• WHAT YOU ARE ASKED TO DO: Please give the number of lines in the records below where the word "design" occurs, and nothing else.

• DATA TO PROCESS:

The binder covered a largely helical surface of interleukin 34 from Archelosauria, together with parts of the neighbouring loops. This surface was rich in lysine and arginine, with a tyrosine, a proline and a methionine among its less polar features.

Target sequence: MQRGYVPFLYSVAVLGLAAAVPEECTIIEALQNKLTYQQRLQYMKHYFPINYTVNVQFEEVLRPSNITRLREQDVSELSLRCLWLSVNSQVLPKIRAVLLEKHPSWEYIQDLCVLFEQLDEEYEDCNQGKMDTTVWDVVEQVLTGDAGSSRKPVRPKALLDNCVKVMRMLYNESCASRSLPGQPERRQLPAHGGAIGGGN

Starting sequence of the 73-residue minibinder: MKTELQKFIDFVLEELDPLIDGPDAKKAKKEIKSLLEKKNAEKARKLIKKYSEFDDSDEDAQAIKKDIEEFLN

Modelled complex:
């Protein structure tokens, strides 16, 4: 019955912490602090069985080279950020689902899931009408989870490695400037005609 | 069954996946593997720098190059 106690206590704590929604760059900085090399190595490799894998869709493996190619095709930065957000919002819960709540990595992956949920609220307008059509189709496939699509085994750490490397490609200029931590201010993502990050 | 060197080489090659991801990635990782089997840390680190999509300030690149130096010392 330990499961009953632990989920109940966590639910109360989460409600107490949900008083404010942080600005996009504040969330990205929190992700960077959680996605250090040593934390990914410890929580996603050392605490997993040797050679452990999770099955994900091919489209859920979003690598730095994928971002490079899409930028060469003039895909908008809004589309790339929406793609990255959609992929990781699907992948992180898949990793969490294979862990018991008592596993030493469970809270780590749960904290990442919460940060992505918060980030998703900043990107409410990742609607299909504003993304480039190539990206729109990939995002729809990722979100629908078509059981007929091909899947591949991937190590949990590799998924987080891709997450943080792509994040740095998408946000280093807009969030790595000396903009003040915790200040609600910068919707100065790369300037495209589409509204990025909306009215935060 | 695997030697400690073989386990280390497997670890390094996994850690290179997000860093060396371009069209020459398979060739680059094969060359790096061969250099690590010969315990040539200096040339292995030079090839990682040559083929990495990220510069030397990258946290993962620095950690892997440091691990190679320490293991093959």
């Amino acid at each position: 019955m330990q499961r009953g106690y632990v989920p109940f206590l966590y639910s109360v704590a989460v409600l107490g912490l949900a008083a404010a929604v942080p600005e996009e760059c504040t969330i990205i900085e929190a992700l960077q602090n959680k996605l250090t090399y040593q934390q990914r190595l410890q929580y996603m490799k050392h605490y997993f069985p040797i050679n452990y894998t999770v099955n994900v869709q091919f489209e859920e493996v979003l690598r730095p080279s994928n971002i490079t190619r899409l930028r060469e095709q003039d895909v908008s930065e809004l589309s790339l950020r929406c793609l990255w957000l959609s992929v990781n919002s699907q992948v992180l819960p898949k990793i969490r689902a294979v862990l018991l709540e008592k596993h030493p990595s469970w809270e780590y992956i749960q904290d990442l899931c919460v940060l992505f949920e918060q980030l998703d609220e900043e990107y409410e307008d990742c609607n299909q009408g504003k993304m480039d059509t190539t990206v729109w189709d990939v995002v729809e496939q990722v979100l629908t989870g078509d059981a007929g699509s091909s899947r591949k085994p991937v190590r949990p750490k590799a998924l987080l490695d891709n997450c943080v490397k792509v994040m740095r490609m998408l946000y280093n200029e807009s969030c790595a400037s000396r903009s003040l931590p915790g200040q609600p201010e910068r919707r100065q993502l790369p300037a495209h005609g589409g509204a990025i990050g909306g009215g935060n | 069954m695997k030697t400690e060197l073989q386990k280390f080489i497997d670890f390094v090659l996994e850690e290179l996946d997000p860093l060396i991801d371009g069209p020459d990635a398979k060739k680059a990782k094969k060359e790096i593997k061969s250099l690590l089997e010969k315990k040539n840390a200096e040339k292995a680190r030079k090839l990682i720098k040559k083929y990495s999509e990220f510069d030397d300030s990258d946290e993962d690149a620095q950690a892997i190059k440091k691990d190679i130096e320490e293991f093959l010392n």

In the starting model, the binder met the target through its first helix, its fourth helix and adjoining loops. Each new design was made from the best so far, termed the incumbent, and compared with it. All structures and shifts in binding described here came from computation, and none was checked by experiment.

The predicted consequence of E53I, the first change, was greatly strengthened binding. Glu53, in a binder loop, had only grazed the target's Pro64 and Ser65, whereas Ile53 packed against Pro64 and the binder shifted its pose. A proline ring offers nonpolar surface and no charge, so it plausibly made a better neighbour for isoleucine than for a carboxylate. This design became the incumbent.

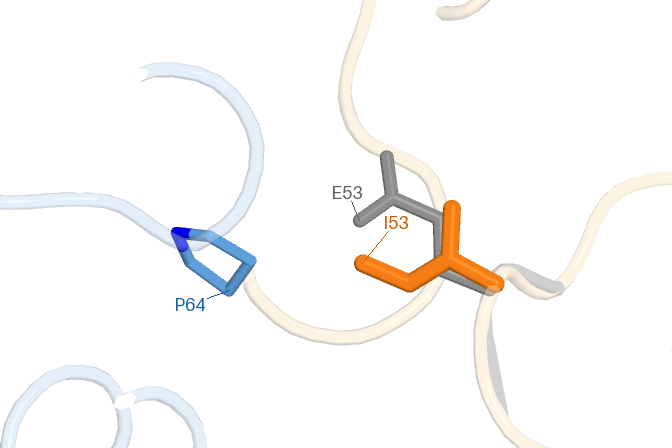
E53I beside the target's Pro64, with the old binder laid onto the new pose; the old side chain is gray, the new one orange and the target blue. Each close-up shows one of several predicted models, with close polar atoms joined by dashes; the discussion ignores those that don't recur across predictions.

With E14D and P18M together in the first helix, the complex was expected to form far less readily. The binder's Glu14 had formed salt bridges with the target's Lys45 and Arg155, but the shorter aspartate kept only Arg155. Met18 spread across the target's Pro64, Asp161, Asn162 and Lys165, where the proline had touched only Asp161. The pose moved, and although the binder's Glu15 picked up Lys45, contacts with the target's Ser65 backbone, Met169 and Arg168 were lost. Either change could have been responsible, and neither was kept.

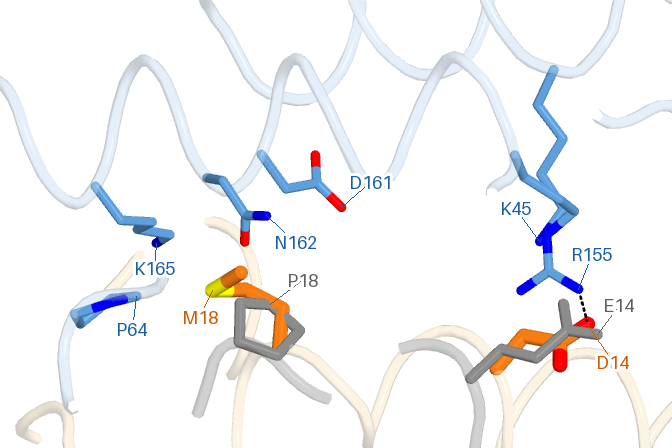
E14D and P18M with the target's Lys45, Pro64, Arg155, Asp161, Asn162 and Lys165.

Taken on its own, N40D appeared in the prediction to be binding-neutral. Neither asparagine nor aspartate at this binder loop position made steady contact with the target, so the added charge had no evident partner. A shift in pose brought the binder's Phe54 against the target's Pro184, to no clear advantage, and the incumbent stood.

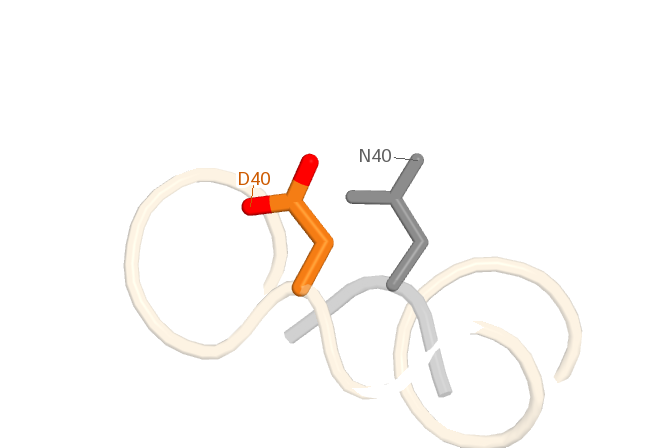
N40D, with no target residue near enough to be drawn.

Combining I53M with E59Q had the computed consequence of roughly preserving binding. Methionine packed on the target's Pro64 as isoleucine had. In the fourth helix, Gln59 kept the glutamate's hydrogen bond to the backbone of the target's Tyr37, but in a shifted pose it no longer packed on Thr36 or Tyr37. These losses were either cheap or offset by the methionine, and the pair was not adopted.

• EXERCISE ANSWER: 2